Exercise aim:
Copy out the data below from the line containing "Every structure and" to the line containing "E54R beside the target's K54.", both lines included, with all images left out.

┄┄┄┄┄┄┄┄┄┄┄┄┄┄┄┄┄┄┄┄

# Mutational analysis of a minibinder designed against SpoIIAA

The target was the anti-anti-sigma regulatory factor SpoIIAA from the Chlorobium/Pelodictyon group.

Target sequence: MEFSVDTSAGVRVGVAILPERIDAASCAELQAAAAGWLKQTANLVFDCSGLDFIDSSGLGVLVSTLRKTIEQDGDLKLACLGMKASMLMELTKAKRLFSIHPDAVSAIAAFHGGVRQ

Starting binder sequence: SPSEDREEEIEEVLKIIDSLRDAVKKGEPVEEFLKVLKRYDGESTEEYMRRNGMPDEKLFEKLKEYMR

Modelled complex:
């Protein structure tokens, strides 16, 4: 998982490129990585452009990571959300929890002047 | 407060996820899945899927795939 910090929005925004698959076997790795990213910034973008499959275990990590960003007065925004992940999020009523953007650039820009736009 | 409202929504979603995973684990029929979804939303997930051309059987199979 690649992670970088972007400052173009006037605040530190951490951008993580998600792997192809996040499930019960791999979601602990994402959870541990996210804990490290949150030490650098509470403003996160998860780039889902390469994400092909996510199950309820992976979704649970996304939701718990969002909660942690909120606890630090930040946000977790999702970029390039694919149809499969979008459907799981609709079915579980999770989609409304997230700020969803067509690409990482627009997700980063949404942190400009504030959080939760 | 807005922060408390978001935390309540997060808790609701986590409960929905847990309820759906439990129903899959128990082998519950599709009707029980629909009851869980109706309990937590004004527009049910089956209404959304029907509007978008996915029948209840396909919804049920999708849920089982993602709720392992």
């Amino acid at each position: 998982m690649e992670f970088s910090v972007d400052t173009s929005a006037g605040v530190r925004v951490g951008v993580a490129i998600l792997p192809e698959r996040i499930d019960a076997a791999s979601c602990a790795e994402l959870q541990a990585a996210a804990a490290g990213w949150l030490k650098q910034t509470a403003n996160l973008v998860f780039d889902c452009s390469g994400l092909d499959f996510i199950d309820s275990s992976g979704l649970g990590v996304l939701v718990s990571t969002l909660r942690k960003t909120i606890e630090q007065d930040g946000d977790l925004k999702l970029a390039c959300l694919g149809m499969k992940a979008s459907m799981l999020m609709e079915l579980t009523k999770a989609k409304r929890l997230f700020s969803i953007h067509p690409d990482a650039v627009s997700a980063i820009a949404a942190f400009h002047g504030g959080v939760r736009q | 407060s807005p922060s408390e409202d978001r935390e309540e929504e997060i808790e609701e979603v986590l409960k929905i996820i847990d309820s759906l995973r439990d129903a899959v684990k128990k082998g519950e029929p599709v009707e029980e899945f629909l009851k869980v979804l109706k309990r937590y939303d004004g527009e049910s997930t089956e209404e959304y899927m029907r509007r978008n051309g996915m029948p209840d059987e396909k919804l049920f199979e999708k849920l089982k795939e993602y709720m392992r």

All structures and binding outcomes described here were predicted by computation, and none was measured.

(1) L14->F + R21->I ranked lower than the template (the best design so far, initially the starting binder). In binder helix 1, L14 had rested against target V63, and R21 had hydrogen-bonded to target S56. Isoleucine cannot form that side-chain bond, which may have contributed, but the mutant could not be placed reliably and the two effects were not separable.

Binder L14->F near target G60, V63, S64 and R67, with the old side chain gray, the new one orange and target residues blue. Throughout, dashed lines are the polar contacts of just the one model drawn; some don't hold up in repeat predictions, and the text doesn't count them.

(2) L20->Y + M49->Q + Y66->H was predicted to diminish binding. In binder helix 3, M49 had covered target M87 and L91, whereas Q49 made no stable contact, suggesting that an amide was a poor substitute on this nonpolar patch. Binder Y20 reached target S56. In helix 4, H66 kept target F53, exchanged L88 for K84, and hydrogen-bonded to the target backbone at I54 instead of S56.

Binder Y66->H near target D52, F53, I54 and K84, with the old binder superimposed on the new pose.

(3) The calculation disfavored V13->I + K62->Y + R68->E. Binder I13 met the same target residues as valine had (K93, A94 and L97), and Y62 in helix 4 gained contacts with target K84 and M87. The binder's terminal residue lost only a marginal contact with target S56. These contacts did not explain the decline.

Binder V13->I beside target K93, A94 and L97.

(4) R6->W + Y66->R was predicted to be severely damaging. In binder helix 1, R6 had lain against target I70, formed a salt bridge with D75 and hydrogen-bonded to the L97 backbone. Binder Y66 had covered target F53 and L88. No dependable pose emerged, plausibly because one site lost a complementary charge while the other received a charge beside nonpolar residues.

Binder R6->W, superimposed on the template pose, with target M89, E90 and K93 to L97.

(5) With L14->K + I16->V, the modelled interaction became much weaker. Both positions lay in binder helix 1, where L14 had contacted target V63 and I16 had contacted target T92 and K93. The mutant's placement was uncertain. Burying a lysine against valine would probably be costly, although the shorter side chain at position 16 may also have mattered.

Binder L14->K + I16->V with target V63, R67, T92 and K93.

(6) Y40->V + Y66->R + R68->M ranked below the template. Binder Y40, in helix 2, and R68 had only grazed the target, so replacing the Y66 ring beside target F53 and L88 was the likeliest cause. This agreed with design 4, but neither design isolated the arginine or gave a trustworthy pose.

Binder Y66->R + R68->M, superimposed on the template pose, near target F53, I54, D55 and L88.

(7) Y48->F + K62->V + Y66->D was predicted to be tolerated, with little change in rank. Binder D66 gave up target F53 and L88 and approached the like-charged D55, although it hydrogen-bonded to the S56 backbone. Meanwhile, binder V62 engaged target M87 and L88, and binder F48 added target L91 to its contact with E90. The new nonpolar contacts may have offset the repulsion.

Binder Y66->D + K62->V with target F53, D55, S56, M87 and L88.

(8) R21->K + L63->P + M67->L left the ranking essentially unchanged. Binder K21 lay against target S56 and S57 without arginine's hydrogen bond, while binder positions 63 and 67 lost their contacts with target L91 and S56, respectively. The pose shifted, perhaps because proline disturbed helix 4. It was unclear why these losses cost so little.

┄┄┄┄┄┄┄┄┄┄┄┄┄┄┄┄┄┄┄┄

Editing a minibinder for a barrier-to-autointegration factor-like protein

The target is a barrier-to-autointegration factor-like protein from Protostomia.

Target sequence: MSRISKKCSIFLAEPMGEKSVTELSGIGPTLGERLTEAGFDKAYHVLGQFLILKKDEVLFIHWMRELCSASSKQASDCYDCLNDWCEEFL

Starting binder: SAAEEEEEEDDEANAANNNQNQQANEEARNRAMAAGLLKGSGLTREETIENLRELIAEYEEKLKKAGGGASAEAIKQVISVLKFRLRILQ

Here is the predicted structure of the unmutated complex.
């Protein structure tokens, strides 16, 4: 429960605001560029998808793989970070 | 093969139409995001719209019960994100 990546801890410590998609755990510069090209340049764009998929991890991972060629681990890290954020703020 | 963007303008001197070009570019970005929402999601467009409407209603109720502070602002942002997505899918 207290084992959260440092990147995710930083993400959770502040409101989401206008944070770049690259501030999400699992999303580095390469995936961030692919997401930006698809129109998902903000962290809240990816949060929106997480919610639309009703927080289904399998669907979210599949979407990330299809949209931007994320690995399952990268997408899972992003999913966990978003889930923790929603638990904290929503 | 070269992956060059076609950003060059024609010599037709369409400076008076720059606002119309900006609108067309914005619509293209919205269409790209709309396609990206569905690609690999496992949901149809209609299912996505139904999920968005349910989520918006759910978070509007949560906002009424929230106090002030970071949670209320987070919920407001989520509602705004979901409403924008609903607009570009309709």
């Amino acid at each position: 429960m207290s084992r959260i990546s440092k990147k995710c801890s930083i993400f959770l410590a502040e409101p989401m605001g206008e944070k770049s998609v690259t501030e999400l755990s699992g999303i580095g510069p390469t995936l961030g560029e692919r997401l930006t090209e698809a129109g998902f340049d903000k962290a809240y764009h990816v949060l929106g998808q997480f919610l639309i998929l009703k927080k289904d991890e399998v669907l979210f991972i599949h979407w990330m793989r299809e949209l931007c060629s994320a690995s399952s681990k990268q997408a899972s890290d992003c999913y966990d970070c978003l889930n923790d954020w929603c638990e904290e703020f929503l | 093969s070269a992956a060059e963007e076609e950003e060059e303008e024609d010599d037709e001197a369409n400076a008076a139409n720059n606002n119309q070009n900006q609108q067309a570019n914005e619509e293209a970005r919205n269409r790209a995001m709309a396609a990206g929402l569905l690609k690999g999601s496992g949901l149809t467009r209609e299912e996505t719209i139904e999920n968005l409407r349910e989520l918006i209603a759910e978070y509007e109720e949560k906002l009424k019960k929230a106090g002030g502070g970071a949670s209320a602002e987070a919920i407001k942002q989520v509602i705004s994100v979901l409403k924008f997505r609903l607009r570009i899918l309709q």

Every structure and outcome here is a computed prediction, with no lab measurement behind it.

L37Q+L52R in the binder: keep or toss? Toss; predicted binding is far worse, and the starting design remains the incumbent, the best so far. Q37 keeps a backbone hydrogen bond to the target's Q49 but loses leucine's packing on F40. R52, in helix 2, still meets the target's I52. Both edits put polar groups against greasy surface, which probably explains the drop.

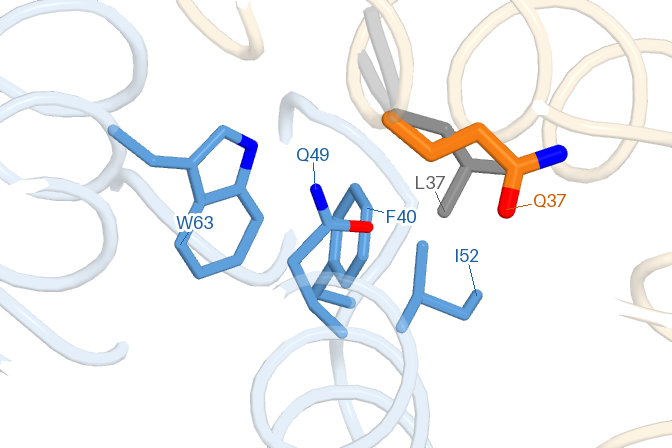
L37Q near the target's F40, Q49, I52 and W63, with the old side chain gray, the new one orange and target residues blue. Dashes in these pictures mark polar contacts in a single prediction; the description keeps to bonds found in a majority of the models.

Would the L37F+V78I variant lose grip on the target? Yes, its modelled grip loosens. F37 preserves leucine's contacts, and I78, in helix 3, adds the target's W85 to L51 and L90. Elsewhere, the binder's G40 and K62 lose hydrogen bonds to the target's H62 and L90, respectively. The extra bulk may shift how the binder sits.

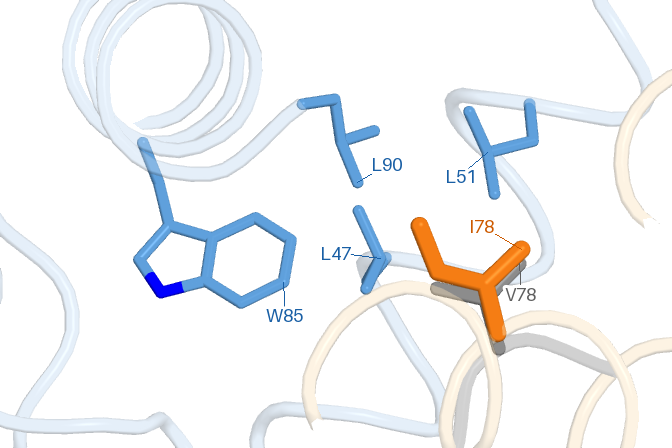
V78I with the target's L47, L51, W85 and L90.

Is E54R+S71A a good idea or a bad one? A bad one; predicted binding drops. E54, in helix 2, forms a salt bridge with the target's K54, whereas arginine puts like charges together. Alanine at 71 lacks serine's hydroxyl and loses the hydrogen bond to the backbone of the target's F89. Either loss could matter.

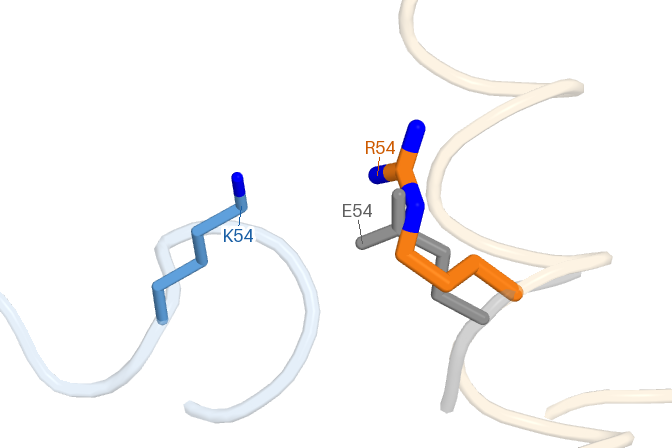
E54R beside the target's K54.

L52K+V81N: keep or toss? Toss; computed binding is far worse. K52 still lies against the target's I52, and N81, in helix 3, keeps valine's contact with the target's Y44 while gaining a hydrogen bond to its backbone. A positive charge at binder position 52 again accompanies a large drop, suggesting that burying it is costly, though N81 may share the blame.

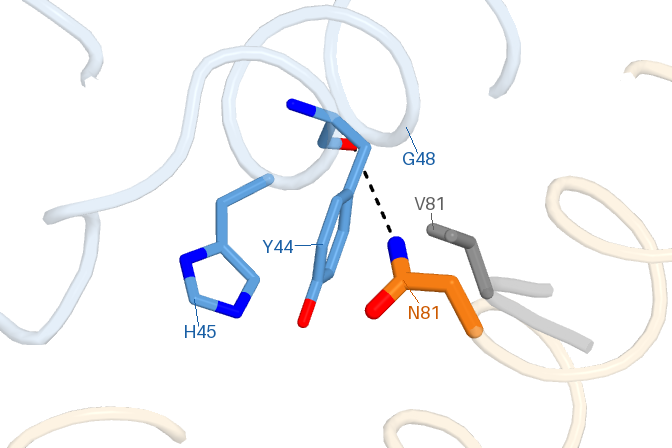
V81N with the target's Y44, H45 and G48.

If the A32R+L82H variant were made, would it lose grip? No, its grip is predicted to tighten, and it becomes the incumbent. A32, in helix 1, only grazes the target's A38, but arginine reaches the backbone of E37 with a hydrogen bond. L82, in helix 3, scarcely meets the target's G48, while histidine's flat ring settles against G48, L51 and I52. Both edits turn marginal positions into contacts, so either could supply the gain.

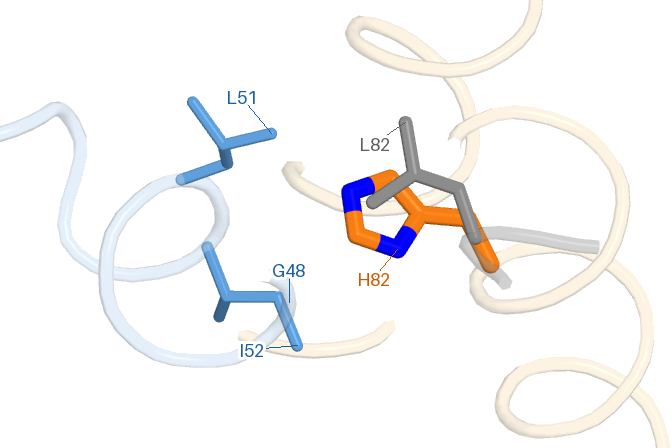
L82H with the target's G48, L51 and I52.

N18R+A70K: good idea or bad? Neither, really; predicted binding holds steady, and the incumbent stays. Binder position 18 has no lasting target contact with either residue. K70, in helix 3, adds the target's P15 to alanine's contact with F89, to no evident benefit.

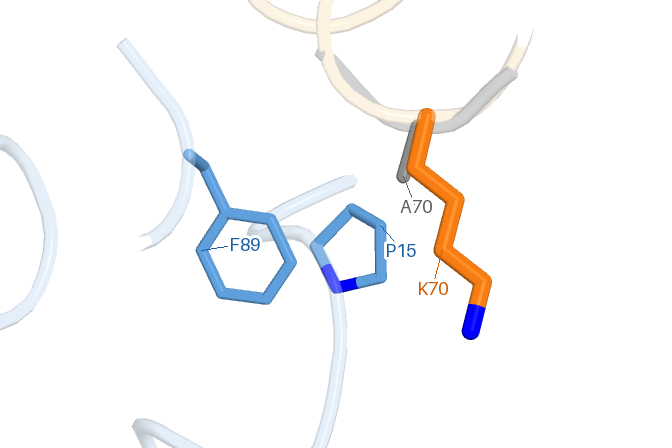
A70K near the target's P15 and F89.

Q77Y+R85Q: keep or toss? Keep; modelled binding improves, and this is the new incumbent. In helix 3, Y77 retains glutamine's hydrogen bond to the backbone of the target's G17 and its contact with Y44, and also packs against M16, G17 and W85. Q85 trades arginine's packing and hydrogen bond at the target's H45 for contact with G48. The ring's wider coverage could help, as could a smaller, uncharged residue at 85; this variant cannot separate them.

┄┄┄┄┄┄┄┄┄┄┄┄┄┄┄┄┄┄┄┄

Solved exercise:
Every structure and outcome here is a computed prediction, with no lab measurement behind it.

L37Q+L52R in the binder: keep or toss? Toss; predicted binding is far worse, and the starting design remains the incumbent, the best so far. Q37 keeps a backbone hydrogen bond to the target's Q49 but loses leucine's packing on F40. R52, in helix 2, still meets the target's I52. Both edits put polar groups against greasy surface, which probably explains the drop.

L37Q near the target's F40, Q49, I52 and W63, with the old side chain gray, the new one orange and target residues blue. Dashes in these pictures mark polar contacts in a single prediction; the description keeps to bonds found in a majority of the models.

Would the L37F+V78I variant lose grip on the target? Yes, its modelled grip loosens. F37 preserves leucine's contacts, and I78, in helix 3, adds the target's W85 to L51 and L90. Elsewhere, the binder's G40 and K62 lose hydrogen bonds to the target's H62 and L90, respectively. The extra bulk may shift how the binder sits.

V78I with the target's L47, L51, W85 and L90.

Is E54R+S71A a good idea or a bad one? A bad one; predicted binding drops. E54, in helix 2, forms a salt bridge with the target's K54, whereas arginine puts like charges together. Alanine at 71 lacks serine's hydroxyl and loses the hydrogen bond to the backbone of the target's F89. Either loss could matter.

E54R beside the target's K54.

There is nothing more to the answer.